We have done well in terms of retaining therapeutic talent, but also augmenting that by bringing in new additional experience, not just from pharma and CRO, but from the clinical and patients side of research and development as well.
Donald Hooker
Okay. Great.
I guess my one follow up would be, and I apologize if I was scrolling those too fast and missed it. The second quarter bookings, obviously, we are amazingly high it is great, but just to understand kid of the components of that, was there a renewal like a functional agreement in there.
I think you referenced Astellas kind of moving around a little bit, kind of the structure of that relationship changing and sort of the cancellation profile in there. I think you referenced that was a little bit lower.

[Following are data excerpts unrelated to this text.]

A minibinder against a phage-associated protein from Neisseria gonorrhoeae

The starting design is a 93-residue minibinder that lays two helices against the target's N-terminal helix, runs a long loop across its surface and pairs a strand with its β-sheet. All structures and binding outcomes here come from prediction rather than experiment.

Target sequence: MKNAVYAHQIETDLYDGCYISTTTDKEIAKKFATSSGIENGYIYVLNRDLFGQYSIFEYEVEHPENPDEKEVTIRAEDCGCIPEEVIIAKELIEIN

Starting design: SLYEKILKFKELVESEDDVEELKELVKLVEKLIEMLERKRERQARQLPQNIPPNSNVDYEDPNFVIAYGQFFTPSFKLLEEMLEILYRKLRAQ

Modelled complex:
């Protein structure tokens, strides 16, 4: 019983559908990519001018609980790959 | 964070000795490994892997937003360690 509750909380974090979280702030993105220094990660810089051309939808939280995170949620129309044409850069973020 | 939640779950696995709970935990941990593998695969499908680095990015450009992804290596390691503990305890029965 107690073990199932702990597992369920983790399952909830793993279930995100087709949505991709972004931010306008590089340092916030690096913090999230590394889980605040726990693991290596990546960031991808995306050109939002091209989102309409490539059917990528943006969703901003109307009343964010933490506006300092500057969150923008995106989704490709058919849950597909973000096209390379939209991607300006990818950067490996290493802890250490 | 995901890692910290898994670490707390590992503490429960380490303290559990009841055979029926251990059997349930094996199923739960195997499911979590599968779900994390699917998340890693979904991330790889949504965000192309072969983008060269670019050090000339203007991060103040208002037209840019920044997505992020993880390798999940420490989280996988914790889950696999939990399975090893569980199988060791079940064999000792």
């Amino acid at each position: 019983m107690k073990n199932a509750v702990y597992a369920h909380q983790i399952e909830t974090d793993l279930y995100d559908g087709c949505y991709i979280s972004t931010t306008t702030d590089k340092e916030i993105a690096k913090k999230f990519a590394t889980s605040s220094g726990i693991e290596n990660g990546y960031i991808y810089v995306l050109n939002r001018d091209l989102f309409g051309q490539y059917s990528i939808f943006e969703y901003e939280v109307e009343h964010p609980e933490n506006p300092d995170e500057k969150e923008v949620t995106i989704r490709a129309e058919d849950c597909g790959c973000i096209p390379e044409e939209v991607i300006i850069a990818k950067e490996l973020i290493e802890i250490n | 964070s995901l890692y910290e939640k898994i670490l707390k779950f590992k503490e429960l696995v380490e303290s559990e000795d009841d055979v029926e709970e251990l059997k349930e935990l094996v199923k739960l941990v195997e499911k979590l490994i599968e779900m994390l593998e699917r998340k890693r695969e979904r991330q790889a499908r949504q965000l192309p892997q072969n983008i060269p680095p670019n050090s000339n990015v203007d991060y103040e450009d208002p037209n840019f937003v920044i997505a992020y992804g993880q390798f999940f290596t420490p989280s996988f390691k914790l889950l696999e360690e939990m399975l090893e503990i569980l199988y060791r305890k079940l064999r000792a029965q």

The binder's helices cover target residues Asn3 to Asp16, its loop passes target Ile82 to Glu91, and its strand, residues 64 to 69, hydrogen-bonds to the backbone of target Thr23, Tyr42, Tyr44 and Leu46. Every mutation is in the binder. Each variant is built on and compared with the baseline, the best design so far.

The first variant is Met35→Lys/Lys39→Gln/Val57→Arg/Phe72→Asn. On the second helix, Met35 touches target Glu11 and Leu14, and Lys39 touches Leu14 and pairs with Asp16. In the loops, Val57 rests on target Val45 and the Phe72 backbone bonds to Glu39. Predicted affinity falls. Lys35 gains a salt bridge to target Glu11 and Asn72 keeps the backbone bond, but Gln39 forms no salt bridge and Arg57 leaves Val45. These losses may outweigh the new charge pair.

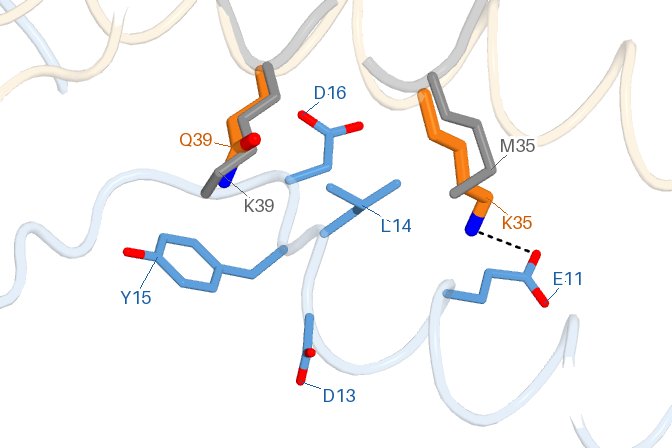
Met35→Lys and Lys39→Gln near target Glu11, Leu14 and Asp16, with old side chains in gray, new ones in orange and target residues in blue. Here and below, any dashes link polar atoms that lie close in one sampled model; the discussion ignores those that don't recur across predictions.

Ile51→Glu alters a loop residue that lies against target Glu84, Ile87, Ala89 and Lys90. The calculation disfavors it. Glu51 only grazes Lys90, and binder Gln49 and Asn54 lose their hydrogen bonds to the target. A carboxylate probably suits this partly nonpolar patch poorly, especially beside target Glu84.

Can you clarify a little bit on that?
Jamie Macdonald
Yes. I think cancellations in the number were comparable to the first quarter, so we certainly have seen the moderation of that since 2012 and 2013, so our cancellation rate is improving, but it is in line with the industry so I would not call it unusually low.

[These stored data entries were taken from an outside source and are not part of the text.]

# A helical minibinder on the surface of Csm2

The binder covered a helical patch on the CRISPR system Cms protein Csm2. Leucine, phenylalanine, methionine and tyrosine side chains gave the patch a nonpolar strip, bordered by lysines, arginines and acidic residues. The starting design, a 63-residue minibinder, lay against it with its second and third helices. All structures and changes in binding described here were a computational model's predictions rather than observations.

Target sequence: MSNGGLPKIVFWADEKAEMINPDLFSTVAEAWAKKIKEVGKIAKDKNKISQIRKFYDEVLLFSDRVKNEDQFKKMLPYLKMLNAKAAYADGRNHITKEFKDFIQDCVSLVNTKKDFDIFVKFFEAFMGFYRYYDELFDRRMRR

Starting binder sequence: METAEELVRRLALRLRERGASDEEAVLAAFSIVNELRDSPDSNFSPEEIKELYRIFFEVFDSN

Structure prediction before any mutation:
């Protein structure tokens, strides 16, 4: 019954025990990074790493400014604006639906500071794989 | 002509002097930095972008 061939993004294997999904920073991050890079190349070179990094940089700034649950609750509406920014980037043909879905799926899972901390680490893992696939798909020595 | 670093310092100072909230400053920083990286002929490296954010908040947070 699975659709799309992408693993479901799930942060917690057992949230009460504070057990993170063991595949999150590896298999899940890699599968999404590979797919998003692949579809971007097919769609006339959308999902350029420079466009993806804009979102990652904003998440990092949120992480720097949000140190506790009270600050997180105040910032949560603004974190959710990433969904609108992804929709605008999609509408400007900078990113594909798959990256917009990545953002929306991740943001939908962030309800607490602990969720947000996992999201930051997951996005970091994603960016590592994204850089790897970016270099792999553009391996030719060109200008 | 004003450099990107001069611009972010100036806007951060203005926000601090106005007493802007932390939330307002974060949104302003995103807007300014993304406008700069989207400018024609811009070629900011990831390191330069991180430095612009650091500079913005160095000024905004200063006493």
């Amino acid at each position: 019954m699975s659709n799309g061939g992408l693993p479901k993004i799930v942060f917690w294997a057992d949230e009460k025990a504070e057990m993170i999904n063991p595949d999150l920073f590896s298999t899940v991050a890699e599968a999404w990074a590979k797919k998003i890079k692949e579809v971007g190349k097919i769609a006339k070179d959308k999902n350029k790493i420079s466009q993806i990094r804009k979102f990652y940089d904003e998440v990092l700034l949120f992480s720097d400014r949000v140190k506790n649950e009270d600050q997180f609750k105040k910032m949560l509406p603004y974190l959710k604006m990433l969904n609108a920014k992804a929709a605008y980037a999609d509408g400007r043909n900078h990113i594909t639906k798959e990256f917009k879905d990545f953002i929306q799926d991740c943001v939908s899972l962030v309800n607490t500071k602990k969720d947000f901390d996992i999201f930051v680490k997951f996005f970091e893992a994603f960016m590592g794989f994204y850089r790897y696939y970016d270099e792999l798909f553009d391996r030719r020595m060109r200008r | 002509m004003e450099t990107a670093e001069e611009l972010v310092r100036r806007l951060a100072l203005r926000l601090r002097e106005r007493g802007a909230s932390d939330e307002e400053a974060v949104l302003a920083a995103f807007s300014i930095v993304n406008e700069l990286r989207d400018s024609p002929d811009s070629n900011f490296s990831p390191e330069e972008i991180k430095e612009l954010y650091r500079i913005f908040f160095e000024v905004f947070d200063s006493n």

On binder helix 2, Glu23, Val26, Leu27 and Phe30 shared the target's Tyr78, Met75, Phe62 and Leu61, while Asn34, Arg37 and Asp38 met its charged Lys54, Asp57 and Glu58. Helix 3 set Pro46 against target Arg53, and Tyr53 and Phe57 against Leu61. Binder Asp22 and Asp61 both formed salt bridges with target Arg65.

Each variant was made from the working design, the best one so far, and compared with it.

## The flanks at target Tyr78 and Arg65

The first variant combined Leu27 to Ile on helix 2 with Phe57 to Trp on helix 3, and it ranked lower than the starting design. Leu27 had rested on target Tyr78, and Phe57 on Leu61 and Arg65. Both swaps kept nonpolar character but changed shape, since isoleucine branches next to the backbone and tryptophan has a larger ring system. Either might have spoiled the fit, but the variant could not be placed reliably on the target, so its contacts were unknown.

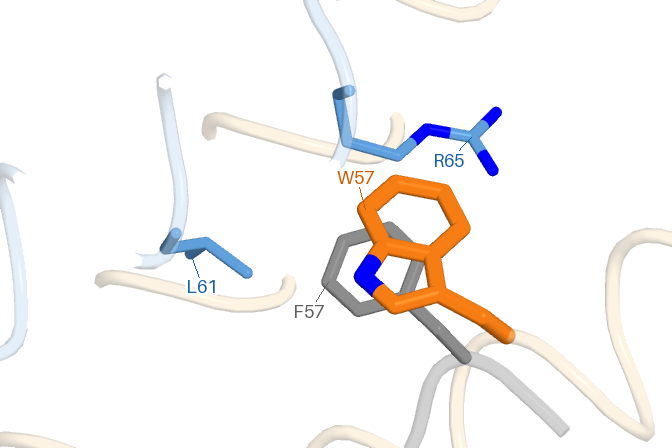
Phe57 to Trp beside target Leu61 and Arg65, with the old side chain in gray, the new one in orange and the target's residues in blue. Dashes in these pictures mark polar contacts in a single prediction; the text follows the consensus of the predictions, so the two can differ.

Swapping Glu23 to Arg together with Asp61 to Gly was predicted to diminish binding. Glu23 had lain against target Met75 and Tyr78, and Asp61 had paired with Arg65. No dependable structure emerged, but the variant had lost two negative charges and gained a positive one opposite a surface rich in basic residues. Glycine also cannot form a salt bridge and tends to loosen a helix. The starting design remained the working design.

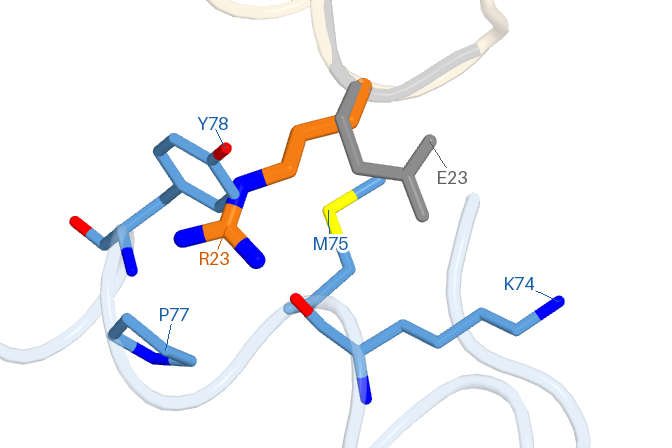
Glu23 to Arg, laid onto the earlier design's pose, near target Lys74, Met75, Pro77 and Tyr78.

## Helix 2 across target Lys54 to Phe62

Compared to the industry it is probably comparable with the industry, it is just relative to where ours was higher in '12 and '13 for the reason we talked about in the past. It has gotten closer to the industry.
With regard to the renewal, we converted that from FSP relationship to a full service and are now going forward that relationship is no different than any other customer as they put out a bit for new work, we will record those awards as awarded, so there is no large major impact to the awards. I think the actual impact of converting the remaining FSP the tail of the work that we had under the old arrangement, we still would had approximately 1.2 book-to-bill if you excluded that, so there is no significant impact to our book-to-bill from the renewal.
Donald Hooker
Great. Thank you and congratulations.
Jamie Macdonald
Thanks.
Greg Rush
Thanks, Don.
Jamie Macdonald
Any other questions on the line?
Operator
I have no further questions at this time.
Jamie Macdonald
Therefore we are going to wrap up. Thank you ladies and gentlemen, for your attendance today and for your interest and investment in our company.
We look forward to report and back to you on our next call with further progress made during the third quarter 2015. Have a great day.
Operator
Thank you. Ladies and gentlemen, thank you for your participation in today's conference.
This does conclude the program and you may now disconnect. Everyone have a good day.